Christopher Rea

Christopher Rea

Photo by Julie M. Wang

Bio

Christopher Rea is a literary and cultural historian whose research focuses on the modern Chinese-speaking world. A native of Berkeley, California, he earned a BA from Dartmouth College and a PhD from Columbia University, and he is currently professor of Asian studies at the University of British Columbia. His books include Chinese Film Classics, 1922-1949 (2021), The Age of Irreverence: A New History of Laughter in China (2015), and Where Research Begins: Choosing a Research Project That Matters to You (and the World) (2022, with Thomas S. Mullaney), which has been translated into several languages. Rea’s Chinese translations include the books China’s Chaplin (2019), The Book of Swindles (2017, with Bruce Rusk), and Humans, Beasts, and Ghosts (2010), and the world’s largest public collection of early Chinese films with English subtitles (chinesefilmclassics.org). He was awarded UBC’s Killam Research Prize in 2023.

Project Description

To support the translation from the Chinese of the novel The Crossing of the Boars by Taiwanese writer Chang Kuei-hsing. The Crossing of the Boars takes place in a fictional locale in Sarawak near Chang's real-life hometown. The fishing and farming village of a few hundred stilt houses, surrounded by a jungle inhabited by pythons, crocodiles, leeches, and wild boars, is overrun by Japanese troops during a brutal, multiyear occupation. Steeped in magical realism, the novel, which took Chang nearly two decades to research and write, focuses on how war affects one small community, the guerilla resistance of a ragtag militia, and how violence blurs the line between civilization and bestiality.

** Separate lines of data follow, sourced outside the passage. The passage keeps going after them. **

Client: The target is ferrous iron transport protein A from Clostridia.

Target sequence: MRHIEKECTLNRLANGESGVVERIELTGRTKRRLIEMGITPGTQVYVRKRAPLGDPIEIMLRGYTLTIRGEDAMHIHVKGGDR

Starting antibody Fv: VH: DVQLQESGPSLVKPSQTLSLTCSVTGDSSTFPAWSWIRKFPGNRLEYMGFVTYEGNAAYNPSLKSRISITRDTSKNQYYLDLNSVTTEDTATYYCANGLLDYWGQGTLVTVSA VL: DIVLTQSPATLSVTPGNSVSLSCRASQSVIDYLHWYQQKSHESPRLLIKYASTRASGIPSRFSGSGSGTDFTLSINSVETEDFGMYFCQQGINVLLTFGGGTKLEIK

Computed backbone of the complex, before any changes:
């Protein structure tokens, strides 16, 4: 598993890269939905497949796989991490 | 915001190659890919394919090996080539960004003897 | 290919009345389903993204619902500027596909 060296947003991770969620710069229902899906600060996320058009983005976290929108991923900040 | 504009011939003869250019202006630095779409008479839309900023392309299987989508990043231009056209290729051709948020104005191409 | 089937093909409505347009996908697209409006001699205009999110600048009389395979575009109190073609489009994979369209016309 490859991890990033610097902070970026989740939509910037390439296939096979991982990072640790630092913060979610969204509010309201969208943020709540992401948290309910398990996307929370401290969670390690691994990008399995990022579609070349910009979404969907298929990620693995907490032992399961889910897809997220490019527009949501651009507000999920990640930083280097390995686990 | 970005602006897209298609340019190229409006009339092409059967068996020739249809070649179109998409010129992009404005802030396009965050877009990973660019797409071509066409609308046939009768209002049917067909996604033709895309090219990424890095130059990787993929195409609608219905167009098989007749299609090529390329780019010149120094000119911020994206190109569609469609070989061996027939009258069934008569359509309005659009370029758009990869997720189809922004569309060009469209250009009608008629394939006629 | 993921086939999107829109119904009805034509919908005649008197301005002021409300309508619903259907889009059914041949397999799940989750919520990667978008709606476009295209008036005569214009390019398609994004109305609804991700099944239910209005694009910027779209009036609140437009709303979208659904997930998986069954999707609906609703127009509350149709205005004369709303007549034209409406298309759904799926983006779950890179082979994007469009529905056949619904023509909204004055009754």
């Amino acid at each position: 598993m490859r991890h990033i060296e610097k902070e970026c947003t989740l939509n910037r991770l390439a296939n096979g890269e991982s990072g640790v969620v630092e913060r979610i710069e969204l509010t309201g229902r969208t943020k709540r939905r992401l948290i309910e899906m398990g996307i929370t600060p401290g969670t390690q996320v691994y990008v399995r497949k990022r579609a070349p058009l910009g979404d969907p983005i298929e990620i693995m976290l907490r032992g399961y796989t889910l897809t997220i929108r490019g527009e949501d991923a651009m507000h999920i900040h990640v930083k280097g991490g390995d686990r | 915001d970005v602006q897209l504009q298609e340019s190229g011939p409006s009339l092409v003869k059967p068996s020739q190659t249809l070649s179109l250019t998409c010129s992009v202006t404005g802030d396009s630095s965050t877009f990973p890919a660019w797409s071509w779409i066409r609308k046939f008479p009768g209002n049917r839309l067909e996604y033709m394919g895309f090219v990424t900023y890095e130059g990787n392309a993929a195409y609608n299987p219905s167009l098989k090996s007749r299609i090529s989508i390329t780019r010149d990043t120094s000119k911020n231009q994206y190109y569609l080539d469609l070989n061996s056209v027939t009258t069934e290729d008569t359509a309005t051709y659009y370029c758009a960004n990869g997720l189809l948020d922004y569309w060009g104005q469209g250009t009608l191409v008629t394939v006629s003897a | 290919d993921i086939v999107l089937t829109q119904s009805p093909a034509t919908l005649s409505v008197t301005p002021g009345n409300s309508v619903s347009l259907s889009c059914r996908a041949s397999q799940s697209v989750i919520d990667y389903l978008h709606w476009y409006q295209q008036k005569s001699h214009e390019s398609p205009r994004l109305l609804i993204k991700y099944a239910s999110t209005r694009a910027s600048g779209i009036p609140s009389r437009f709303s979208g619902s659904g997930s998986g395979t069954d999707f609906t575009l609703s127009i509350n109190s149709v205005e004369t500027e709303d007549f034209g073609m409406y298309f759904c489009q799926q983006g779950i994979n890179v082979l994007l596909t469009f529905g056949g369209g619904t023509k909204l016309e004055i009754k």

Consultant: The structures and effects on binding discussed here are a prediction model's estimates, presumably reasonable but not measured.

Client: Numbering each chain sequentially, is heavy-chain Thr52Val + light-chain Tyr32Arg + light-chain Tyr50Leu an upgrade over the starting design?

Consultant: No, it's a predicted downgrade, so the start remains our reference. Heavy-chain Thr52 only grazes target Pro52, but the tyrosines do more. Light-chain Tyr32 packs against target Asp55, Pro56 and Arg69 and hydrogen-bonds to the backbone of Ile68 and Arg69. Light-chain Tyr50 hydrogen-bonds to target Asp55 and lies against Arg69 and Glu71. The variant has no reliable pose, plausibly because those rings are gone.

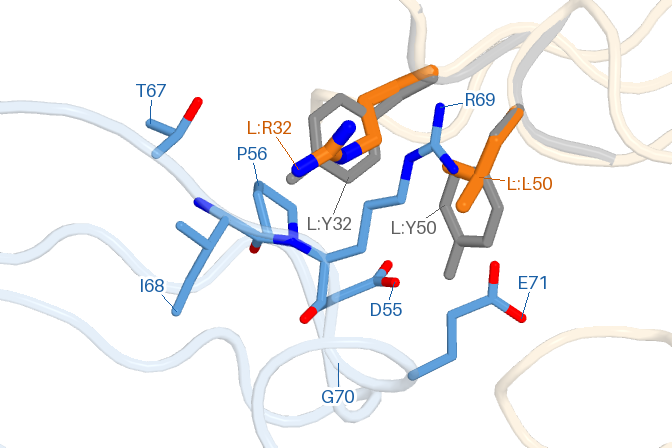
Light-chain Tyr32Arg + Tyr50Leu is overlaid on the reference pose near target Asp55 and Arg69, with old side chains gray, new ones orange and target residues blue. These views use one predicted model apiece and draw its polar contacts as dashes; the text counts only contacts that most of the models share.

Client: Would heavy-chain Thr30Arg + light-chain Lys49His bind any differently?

Translating is a humbling process, and Chinese is a humbling language. That’s what I like about both of them—always challenging, always full of possibilities. To discover those possibilities requires a certain vulnerability, a flexible disposition, a willingness to accommodate reality combined with a will to self-expression. Translators do not have the luxury of selective reading. But in my experience, they do have autonomy that is significant and satisfying. This includes some choice not just in how to translate, but also in what to translate, which for me has included a 17th-century  book of stories about fraud, Shanghai farces of the roaring ’20s, a few dozen black-and-white films, and a 21st-century Taiwanese play called Shamlet. I started learning Chinese in college and now teach the language at university. But like probably every other NEA translator, I translate for love and not just out of professional duty. Though I have previously translated several book-length works, Chang Kuei-hsing’s  The Crossing of the Boars (2018) will likely be my first novel. It’s a long one, and it includes Mandarin, Hokkien, Japanese, Malay, and other languages. I am thus grateful to the National Endowment for the Arts for financial support of what is certain to be a long and arduous translation process. Chang’s language is as dense as the Borneo rainforests where Boars is set, and I hope to replicate in English the sense of a linguistic ecosystem that contains rare species astonishing even to native speakers.

About Chang Kuei-hsing:

Chang Kuei-hsing (b. 1956), who publishes under the name Zhang Guixing, is one of the finest contemporary novelists writing in Chinese, and a leading representative of Mahua (Malaysian-Chinese) Sinophone writing. Born in Sarawak in northern Borneo, he was educated in Chinese language schools and moved to Taiwan in 1976 to attend university.  He published his first novel in 1979 after emigrating to Taiwan, where for several decades he taught high school English. Chang established himself as a distinctive literary voice with Elephant Herd (1998), Monkey Cup (2000), and My South Seas Sleeping Beauty (2001), set mostly on the island of Borneo during the communist insurgency. Seventeen years later, The Crossing of the Boars (Yezhu duhe, 2018) swept the major literary awards in the Chinese-speaking world. The title beast of Chang’s most recent novel, Eyelids of Morning (2023), is the crocodile.